- What the task asks -
Scan the entries below. List each line with "pose".

Collected data entries:

════════

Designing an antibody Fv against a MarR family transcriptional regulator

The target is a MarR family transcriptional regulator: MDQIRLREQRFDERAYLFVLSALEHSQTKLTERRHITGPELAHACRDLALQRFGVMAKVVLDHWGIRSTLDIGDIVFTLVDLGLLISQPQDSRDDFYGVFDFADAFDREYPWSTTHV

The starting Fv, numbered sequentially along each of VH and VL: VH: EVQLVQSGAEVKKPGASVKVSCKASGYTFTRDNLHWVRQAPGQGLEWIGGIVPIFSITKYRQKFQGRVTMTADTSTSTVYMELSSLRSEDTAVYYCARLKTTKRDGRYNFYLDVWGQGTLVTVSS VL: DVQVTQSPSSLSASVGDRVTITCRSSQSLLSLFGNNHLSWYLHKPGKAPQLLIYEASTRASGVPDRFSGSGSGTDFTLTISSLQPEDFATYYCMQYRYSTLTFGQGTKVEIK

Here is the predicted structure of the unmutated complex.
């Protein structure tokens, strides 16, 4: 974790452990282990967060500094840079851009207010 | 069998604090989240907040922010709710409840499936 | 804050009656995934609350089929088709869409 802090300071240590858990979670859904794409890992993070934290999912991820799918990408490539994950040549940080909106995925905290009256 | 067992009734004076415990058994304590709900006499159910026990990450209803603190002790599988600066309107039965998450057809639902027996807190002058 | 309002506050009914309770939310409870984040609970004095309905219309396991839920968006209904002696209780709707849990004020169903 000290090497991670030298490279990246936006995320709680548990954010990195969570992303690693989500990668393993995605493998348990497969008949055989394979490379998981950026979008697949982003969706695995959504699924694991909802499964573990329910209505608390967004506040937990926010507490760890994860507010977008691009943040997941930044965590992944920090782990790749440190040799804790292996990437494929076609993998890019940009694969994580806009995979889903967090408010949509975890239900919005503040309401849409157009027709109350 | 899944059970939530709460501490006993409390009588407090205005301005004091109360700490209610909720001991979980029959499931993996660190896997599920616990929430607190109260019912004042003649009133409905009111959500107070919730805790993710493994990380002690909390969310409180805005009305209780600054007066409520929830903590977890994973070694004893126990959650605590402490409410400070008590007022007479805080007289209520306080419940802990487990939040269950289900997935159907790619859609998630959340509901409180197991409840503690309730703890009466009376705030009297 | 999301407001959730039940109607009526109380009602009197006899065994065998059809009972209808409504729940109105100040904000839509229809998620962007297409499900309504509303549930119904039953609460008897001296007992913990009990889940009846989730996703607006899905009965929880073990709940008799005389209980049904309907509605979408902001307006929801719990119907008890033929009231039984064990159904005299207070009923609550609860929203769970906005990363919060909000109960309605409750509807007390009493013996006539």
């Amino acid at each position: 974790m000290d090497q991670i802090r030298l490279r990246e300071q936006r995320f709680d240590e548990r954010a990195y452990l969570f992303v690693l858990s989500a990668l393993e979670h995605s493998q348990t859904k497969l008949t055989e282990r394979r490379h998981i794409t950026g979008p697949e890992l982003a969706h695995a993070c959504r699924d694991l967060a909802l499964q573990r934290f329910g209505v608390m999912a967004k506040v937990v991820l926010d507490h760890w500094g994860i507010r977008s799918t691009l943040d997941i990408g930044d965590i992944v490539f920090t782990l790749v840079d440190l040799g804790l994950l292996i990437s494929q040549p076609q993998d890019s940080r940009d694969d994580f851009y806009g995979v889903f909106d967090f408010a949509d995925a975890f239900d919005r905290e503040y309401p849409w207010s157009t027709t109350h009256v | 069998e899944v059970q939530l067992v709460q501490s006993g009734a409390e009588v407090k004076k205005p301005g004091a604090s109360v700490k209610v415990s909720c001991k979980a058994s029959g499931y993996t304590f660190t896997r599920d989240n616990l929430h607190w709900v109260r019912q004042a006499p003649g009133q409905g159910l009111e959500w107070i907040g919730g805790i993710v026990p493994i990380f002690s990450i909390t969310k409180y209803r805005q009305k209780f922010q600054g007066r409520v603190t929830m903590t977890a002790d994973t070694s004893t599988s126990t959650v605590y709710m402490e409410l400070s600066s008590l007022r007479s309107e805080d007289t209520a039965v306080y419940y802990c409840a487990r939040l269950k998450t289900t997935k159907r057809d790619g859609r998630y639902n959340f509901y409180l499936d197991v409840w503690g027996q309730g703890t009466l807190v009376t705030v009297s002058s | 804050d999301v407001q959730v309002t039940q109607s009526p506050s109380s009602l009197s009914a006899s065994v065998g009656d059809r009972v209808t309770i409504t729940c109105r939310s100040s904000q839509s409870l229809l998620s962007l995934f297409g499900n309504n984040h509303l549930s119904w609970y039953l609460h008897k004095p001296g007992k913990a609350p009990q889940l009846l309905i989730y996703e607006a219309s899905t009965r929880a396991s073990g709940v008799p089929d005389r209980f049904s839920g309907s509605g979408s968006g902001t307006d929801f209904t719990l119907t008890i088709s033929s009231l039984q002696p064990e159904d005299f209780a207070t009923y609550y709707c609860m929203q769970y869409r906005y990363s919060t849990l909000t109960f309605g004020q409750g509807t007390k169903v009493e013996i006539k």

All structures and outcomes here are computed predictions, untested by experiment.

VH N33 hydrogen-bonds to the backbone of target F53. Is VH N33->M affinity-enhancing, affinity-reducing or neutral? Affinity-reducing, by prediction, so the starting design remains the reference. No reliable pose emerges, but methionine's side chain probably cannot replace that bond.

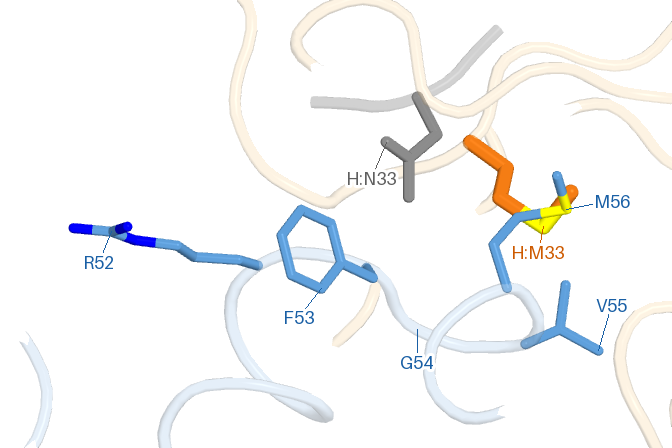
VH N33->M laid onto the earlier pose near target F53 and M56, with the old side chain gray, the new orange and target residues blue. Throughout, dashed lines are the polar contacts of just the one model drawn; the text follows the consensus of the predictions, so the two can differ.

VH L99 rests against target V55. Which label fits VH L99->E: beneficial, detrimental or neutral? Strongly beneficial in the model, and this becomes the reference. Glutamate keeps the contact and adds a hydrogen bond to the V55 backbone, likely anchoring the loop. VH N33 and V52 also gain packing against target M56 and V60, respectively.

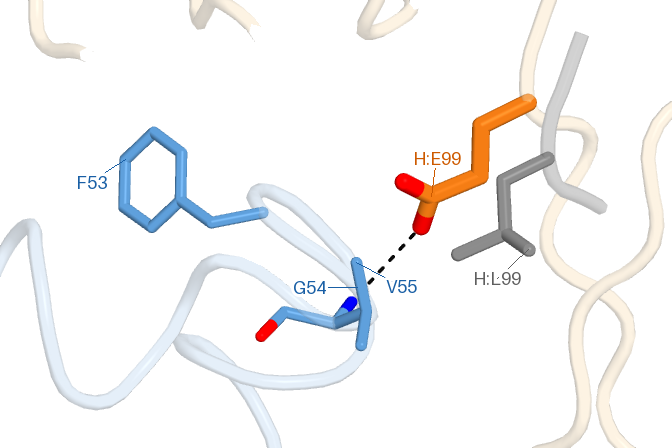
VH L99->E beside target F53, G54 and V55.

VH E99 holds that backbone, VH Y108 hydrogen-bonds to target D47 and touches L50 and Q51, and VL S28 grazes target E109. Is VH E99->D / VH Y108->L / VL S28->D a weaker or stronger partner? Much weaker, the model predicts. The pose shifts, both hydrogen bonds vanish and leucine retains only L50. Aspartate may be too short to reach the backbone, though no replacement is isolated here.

════════

- Output for this task -
VH N33 hydrogen-bonds to the backbone of target F53. Is VH N33->M affinity-enhancing, affinity-reducing or neutral? Affinity-reducing, by prediction, so the starting design remains the reference. No reliable pose emerges, but methionine's side chain probably cannot replace that bond.
VH N33->M laid onto the earlier pose near target F53 and M56, with the old side chain gray, the new orange and target residues blue. Throughout, dashed lines are the polar contacts of just the one model drawn; the text follows the consensus of the predictions, so the two can differ.
VH E99 holds that backbone, VH Y108 hydrogen-bonds to target D47 and touches L50 and Q51, and VL S28 grazes target E109. Is VH E99->D / VH Y108->L / VL S28->D a weaker or stronger partner? Much weaker, the model predicts. The pose shifts, both hydrogen bonds vanish and leucine retains only L50. Aspartate may be too short to reach the backbone, though no replacement is isolated here.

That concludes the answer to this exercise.